»»
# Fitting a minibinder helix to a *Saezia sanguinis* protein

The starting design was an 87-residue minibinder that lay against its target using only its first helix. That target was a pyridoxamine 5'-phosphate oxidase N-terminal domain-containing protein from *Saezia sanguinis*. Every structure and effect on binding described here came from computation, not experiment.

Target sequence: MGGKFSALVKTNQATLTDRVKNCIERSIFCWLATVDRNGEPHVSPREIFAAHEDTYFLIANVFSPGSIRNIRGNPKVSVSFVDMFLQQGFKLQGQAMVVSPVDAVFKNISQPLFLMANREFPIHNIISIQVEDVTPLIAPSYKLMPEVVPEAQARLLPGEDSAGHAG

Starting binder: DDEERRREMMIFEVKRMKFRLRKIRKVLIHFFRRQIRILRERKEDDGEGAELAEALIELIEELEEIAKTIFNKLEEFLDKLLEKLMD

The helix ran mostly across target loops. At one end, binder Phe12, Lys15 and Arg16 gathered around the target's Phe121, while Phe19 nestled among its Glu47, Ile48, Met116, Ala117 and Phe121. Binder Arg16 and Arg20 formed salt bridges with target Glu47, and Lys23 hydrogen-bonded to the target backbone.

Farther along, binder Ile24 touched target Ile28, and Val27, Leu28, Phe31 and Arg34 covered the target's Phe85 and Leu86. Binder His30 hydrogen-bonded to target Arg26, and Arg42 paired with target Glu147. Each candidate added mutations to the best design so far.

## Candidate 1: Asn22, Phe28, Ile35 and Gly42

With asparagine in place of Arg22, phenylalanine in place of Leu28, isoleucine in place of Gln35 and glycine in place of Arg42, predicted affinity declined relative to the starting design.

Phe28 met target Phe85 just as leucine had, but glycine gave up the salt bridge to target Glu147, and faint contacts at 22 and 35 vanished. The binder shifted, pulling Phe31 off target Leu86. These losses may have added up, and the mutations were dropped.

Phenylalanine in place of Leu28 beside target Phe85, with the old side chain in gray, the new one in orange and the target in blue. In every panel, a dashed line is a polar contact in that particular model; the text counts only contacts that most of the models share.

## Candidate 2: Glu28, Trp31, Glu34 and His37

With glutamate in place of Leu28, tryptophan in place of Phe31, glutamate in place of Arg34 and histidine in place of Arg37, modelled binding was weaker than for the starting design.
««
● **ABOUT THIS EXERCISE**
Only one part of the material above is to be transcribed, namely the lines starting with the line that has "Farther along, binder" and going on through the line that has "## Candidate 2: Glu28, Trp31, Glu34 and His37", exactly as they stand.

● **COMPLETED TASK**
Farther along, binder Ile24 touched target Ile28, and Val27, Leu28, Phe31 and Arg34 covered the target's Phe85 and Leu86. Binder His30 hydrogen-bonded to target Arg26, and Arg42 paired with target Glu147. Each candidate added mutations to the best design so far.

## Candidate 1: Asn22, Phe28, Ile35 and Gly42

With asparagine in place of Arg22, phenylalanine in place of Leu28, isoleucine in place of Gln35 and glycine in place of Arg42, predicted affinity declined relative to the starting design.

Phe28 met target Phe85 just as leucine had, but glycine gave up the salt bridge to target Glu147, and faint contacts at 22 and 35 vanished. The binder shifted, pulling Phe31 off target Leu86. These losses may have added up, and the mutations were dropped.

Phenylalanine in place of Leu28 beside target Phe85, with the old side chain in gray, the new one in orange and the target in blue. In every panel, a dashed line is a polar contact in that particular model; the text counts only contacts that most of the models share.

## Candidate 2: Glu28, Trp31, Glu34 and His37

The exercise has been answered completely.